Je remercie Nicolas, Serahline et Yoann M. pour la relecture.
ZaZo0o
septembre 18, 2013 à 11:40
C'est vrai que les cours de phylogénie m'ont traumatisée, surtout chez les plantes, j'en fais encore des cauchemars !
Peut-être que ce livre pourra me faire oublier tout ça. Le jour où j'aurai besoin d'en savoir plus je saurai quel bouquin acheter.
Merci Bilou! 🙂
Yoann M.
septembre 18, 2013 à 12:15
Une matière pas du tout facile à approcher. À vrai dire je la détestais plus que tout pendant mon master (mais je pense aussi que le prof a beaucoup fait pour ça malheureusement aussi...). On ne pouvait pas plus mal l'approcher qu'avec cette personne je pense...
Heureusement, j'ai redécouvert la phylogénie durant mon stage de fin de master et je suis resté dedans encore 1 an après pour mon premier contrat.
C'est un domaine de la bioinformatique qui est en réalité passionnant, il faut juste prendre le temps de comprendre les basiques et d'avoir des jeux de données intéressants à analyser pour se prendre au jeu.

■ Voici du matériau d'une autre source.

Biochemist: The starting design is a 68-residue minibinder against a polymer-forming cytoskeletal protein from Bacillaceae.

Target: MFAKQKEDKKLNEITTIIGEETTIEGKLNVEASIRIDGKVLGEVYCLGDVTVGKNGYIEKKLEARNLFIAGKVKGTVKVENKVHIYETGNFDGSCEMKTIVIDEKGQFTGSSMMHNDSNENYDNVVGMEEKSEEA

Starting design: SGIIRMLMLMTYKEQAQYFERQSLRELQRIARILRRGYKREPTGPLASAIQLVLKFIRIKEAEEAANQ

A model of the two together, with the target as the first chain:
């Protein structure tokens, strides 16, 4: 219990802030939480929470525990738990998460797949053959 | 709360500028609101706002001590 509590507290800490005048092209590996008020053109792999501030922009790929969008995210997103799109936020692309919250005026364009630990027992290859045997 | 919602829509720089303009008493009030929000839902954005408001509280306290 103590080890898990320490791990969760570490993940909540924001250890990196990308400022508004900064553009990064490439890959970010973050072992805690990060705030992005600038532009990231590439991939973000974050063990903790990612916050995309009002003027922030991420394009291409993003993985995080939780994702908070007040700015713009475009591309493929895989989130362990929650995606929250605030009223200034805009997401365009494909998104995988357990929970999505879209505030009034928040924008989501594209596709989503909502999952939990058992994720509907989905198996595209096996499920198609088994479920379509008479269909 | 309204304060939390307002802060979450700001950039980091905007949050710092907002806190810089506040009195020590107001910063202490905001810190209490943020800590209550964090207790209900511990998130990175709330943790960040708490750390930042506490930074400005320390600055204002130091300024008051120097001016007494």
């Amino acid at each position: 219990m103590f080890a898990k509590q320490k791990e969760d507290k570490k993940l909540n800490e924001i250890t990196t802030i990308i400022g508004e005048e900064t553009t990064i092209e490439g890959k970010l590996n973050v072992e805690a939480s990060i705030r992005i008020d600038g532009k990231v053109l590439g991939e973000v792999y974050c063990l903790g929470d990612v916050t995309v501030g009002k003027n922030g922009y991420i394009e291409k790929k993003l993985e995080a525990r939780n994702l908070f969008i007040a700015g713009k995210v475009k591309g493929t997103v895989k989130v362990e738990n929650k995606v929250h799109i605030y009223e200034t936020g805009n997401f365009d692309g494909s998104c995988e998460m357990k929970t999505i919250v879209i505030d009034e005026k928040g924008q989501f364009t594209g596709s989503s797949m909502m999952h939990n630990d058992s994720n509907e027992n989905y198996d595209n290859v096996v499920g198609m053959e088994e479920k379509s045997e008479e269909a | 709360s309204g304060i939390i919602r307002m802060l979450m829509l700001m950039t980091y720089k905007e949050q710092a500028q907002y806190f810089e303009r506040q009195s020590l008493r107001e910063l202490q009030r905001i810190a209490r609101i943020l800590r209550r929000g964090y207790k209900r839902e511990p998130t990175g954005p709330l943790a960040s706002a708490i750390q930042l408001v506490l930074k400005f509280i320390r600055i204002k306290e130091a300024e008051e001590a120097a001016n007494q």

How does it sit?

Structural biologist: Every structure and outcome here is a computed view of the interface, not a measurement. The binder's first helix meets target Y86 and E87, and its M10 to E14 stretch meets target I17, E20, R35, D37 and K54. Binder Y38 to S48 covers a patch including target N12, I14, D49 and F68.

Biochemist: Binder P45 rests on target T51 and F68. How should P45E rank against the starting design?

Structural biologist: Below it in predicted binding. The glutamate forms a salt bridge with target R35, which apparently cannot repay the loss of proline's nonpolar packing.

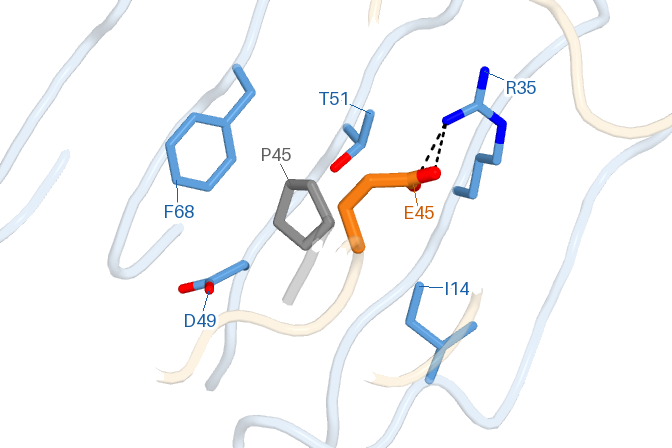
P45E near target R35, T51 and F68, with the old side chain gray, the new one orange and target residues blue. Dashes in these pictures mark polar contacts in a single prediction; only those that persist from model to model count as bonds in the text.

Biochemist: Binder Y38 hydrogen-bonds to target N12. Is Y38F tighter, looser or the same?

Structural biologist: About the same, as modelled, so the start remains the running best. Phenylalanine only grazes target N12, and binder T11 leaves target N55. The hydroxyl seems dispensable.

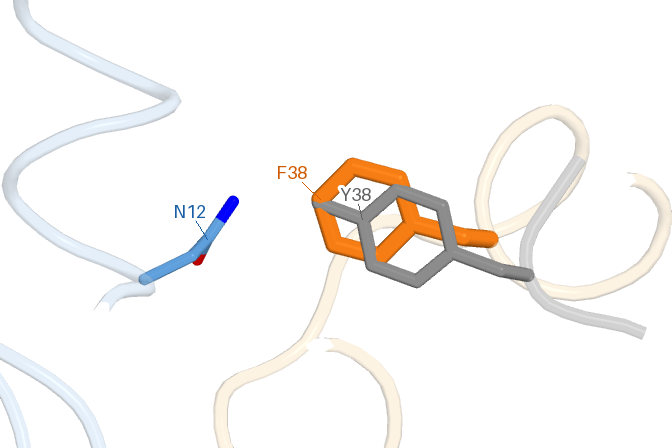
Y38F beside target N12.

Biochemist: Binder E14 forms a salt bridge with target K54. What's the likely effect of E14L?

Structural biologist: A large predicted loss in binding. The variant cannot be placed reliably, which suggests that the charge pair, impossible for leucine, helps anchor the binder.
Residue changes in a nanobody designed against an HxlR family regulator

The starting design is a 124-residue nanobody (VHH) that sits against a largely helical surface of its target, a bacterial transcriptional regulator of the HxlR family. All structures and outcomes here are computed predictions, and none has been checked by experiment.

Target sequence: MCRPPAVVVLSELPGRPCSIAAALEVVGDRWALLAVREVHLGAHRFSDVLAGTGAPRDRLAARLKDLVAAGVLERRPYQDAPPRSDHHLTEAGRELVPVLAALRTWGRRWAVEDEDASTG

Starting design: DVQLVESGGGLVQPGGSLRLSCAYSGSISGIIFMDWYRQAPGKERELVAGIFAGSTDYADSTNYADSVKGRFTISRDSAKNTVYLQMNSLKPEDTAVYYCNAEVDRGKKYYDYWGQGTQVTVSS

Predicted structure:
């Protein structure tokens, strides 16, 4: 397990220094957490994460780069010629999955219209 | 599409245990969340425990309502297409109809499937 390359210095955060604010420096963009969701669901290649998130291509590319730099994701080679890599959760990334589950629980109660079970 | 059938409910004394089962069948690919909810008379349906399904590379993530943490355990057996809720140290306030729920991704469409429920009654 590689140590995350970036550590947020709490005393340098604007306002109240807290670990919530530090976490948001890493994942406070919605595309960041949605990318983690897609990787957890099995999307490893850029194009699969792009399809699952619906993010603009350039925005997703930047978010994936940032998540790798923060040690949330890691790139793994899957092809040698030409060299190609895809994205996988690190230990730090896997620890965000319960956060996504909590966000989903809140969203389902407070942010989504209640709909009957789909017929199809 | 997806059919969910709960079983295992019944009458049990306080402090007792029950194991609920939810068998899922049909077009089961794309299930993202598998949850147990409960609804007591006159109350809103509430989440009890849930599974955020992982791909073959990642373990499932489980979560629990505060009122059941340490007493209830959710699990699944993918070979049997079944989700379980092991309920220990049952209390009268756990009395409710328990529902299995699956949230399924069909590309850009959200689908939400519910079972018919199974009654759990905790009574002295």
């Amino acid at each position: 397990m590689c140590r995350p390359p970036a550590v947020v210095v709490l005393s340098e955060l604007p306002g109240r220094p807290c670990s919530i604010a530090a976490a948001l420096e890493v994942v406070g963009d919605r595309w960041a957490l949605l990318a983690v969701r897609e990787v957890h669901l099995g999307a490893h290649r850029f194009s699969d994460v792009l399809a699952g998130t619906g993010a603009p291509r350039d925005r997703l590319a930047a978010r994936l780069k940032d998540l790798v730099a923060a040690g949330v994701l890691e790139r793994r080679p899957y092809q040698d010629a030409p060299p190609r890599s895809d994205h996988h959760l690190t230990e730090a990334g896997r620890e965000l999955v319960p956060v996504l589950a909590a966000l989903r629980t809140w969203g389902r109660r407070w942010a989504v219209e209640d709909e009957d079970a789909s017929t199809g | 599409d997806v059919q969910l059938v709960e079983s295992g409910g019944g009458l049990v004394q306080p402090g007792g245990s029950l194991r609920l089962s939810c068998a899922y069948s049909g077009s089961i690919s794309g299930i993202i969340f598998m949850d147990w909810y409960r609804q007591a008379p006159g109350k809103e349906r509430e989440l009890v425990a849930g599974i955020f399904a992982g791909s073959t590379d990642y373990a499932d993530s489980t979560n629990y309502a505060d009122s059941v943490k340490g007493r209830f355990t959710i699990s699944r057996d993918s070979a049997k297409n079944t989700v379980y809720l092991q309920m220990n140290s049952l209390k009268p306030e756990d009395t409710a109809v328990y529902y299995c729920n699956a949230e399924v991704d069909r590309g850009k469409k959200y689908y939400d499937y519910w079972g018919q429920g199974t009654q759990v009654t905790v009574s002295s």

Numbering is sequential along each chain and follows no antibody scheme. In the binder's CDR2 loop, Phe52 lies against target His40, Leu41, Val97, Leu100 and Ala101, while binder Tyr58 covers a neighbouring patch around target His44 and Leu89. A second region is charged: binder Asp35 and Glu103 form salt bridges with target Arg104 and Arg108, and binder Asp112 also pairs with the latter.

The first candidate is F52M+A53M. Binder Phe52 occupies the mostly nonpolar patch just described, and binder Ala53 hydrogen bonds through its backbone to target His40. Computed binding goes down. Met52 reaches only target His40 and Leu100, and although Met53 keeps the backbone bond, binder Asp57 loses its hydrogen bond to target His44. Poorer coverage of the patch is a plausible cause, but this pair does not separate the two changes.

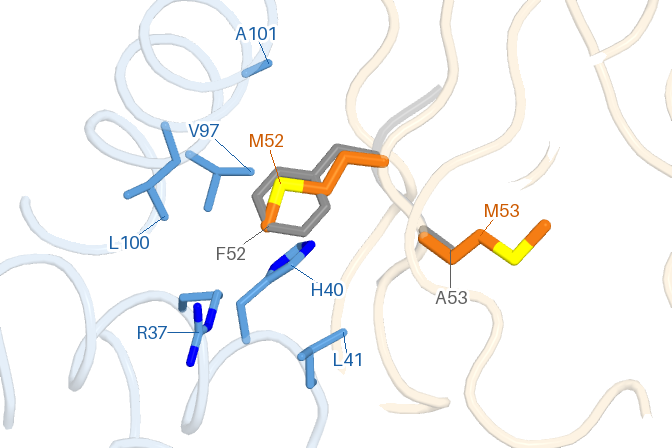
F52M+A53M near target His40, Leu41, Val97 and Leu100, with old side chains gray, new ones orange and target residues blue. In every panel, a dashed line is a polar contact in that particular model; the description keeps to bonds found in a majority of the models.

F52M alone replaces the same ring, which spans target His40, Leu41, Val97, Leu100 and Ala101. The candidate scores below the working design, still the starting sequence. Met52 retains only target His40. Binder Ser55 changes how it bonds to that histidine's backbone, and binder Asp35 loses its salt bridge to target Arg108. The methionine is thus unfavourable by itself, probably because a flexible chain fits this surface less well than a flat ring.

J'ai hâte de lire ce bouquin après ta petite fiche bilou, merci ! 🙂
Ludo Cottret
septembre 19, 2013 à 3:16
Ce livre est en effet très bien foutu mais manque d'exercices pratiques. Pour ça je conseille l'excellent "Phylogenetic handbook", véritable livre de recettes de la phylogénie :
http://www.kuleuven.be/aidslab/phylogenybook/home.html
Guillaume Collet
septembre 19, 2013 à 3:37
Oui effectivement, ce livre est très théorique et ne contient pas d'exercices.